WHAT TO WORK ON: Run through the records and, wherever a line holds the word "DVQLVESGGGLVQPGGSLRLSCAASESIAGILALAWYRQGPGEQRELVAVIFSDGSSGYADSVKGRFTISRDNAKNMVYLLMSNLRPEDTAVYYCNRDREAPWGQGTQVTVSS", return that line.

MATERIAL PROVIDED START

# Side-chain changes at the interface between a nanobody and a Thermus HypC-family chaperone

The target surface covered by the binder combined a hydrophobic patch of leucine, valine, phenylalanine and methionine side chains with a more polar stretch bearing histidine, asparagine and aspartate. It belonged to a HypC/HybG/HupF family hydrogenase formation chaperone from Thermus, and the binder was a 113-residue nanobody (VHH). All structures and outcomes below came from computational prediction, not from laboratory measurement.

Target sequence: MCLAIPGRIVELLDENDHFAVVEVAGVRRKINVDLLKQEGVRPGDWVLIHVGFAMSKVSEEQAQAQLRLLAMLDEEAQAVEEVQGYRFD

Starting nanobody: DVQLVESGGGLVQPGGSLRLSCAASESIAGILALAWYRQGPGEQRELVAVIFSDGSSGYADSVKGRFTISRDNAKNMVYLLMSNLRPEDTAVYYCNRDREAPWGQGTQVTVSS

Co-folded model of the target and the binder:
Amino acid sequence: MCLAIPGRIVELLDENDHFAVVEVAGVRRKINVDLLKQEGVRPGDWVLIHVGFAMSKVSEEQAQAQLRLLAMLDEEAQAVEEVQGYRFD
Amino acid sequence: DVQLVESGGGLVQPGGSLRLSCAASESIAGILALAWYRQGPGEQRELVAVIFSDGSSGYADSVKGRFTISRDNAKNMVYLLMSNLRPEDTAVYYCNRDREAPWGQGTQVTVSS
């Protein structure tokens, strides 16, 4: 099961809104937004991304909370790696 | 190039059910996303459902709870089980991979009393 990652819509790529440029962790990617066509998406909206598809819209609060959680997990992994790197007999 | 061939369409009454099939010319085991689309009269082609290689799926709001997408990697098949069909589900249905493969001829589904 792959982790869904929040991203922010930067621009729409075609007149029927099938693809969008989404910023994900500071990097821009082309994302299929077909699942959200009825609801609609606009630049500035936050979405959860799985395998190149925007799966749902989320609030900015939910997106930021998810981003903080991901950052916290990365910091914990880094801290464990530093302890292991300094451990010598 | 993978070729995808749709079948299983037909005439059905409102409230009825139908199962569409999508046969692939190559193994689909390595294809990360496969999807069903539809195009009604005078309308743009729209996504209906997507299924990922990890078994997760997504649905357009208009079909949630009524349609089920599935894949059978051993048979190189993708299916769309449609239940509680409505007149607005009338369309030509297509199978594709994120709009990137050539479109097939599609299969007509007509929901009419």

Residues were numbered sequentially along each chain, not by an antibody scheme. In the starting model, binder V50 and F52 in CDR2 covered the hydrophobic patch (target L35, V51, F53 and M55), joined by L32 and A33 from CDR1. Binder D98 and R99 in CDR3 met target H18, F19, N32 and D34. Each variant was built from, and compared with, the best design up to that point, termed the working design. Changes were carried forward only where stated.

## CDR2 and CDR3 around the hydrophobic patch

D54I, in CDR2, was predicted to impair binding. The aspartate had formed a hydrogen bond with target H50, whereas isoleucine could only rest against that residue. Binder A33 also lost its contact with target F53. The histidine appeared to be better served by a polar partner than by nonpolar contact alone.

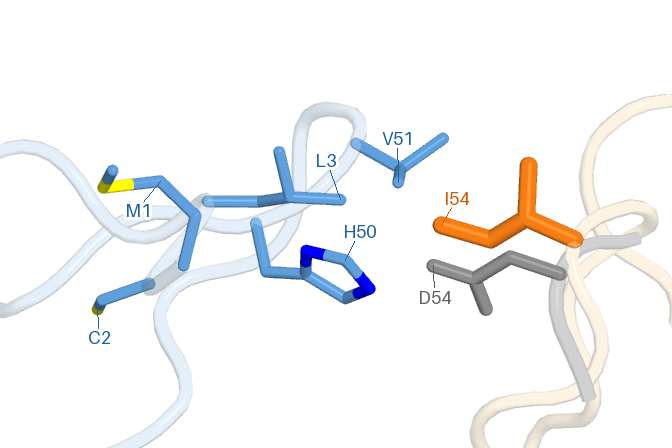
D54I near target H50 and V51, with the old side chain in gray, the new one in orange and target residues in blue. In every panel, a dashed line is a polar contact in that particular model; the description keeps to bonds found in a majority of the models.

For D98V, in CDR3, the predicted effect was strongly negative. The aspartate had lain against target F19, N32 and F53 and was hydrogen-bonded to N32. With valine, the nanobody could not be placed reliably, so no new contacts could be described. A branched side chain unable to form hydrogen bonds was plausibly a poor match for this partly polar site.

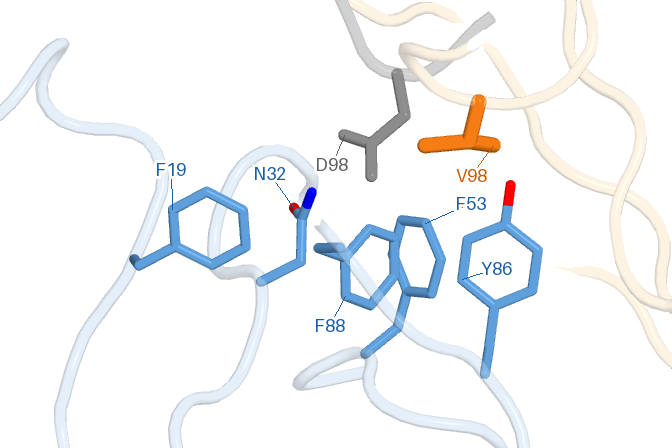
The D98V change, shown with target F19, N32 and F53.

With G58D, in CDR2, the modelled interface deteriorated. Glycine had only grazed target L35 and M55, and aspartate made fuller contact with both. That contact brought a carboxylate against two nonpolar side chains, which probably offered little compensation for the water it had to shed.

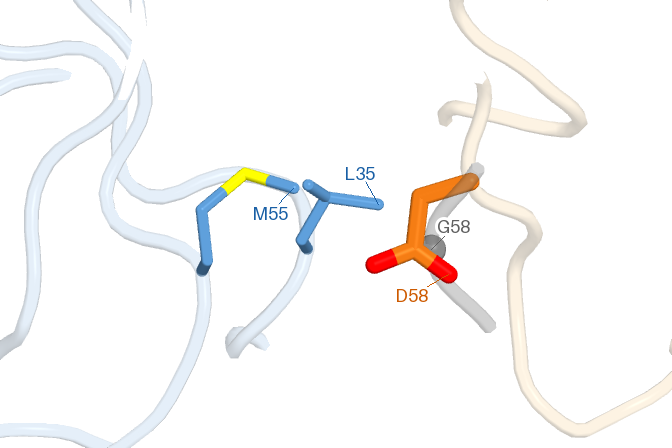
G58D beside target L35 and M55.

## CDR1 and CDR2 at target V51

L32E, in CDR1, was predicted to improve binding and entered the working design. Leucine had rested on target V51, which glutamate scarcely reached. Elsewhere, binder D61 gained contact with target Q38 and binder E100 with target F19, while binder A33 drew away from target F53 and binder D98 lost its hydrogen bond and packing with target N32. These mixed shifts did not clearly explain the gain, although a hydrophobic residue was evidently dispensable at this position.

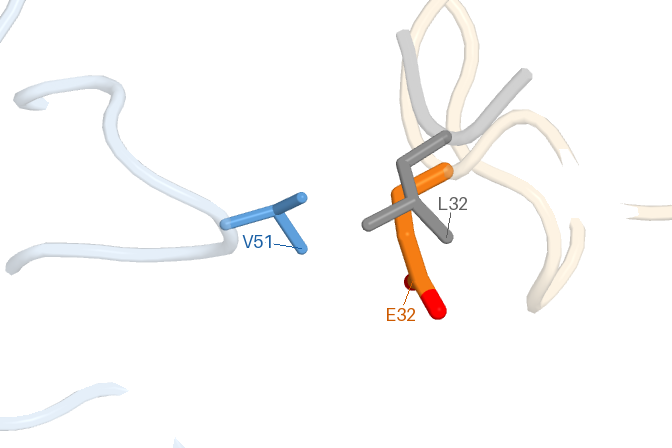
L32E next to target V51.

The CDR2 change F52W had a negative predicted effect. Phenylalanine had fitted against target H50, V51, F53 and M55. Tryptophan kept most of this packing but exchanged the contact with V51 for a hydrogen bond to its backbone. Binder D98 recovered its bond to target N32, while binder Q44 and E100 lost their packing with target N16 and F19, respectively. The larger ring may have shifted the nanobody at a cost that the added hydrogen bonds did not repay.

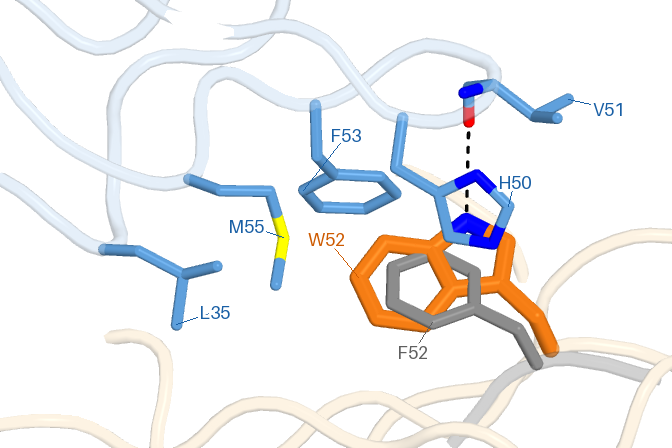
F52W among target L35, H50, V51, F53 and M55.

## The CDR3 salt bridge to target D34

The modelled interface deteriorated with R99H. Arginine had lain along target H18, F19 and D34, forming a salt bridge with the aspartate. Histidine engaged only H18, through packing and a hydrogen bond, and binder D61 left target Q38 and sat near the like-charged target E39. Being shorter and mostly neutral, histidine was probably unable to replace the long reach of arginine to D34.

MATERIAL PROVIDED END

EXERCISE SOLUTION:
Starting nanobody: DVQLVESGGGLVQPGGSLRLSCAASESIAGILALAWYRQGPGEQRELVAVIFSDGSSGYADSVKGRFTISRDNAKNMVYLLMSNLRPEDTAVYYCNRDREAPWGQGTQVTVSS
Amino acid sequence: DVQLVESGGGLVQPGGSLRLSCAASESIAGILALAWYRQGPGEQRELVAVIFSDGSSGYADSVKGRFTISRDNAKNMVYLLMSNLRPEDTAVYYCNRDREAPWGQGTQVTVSS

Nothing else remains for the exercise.